Look through the entries for the string "reference", and copy each line that holds it.
(Data for analysis begins)
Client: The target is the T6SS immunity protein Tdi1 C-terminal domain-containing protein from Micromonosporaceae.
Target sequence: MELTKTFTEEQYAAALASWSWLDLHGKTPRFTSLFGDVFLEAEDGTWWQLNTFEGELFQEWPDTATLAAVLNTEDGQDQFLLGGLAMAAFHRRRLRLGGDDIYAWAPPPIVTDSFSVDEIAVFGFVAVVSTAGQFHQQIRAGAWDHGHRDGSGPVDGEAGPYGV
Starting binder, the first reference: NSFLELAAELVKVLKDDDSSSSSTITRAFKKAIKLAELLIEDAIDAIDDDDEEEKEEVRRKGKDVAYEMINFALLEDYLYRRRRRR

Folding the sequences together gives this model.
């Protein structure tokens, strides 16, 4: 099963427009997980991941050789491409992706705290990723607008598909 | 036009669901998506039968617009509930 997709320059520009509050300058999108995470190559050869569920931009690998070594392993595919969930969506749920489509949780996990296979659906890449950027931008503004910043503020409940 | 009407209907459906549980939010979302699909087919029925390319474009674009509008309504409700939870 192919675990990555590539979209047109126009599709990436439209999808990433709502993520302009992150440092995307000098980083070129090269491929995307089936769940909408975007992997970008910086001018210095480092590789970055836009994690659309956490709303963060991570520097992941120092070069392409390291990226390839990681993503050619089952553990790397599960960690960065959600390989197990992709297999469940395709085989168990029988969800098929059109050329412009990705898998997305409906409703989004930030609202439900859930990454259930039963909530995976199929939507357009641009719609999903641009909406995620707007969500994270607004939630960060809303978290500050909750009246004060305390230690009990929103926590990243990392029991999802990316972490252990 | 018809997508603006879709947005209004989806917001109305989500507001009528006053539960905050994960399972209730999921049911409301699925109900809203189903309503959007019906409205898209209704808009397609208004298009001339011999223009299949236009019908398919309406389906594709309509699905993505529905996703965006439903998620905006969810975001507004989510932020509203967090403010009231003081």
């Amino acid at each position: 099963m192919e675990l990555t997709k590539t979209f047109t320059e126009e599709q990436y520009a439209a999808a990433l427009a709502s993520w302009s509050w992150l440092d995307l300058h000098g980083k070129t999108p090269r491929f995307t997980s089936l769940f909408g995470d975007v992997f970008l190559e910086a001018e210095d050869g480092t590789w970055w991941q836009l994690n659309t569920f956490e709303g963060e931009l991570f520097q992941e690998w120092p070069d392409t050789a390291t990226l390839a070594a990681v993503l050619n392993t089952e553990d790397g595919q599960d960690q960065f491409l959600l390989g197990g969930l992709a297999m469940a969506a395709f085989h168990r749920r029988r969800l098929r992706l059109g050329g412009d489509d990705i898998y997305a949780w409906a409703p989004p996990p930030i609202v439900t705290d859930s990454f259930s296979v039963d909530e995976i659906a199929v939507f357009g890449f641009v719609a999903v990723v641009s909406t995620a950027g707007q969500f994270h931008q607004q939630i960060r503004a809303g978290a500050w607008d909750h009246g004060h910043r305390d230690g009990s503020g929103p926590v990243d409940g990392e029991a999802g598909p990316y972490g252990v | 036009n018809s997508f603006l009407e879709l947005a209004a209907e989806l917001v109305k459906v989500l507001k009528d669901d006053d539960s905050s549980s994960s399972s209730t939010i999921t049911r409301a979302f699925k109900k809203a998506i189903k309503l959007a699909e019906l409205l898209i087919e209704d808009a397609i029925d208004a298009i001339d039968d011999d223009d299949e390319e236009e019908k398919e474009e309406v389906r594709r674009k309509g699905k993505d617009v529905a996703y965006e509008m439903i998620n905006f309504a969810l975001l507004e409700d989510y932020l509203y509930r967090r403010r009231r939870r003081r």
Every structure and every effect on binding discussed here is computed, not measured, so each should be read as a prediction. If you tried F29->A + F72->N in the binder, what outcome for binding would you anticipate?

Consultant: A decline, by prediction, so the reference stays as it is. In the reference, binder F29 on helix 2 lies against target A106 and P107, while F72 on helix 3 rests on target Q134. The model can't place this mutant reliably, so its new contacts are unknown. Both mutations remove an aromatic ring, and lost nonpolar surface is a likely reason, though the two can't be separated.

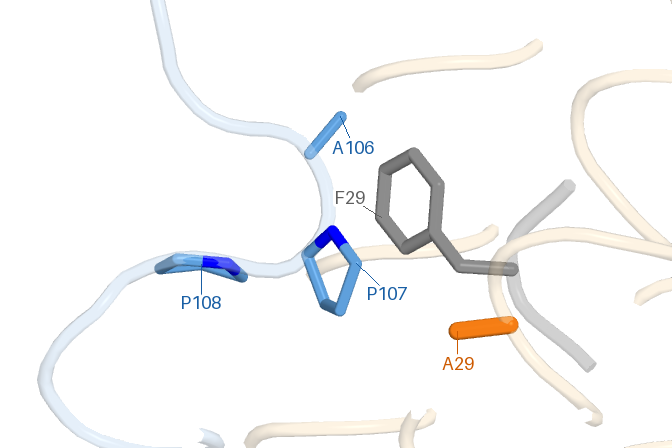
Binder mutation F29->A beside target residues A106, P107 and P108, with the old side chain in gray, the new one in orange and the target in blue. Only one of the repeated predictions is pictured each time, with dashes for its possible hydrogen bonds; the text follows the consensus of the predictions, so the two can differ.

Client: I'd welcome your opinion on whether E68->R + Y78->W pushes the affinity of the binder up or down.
(Data for analysis ends)
Solution to the exercise ->
Starting binder, the first reference: NSFLELAAELVKVLKDDDSSSSSTITRAFKKAIKLAELLIEDAIDAIDDDDEEEKEEVRRKGKDVAYEMINFALLEDYLYRRRRRR
Consultant: A decline, by prediction, so the reference stays as it is. In the reference, binder F29 on helix 2 lies against target A106 and P107, while F72 on helix 3 rests on target Q134. The model can't place this mutant reliably, so its new contacts are unknown. Both mutations remove an aromatic ring, and lost nonpolar surface is a likely reason, though the two can't be separated.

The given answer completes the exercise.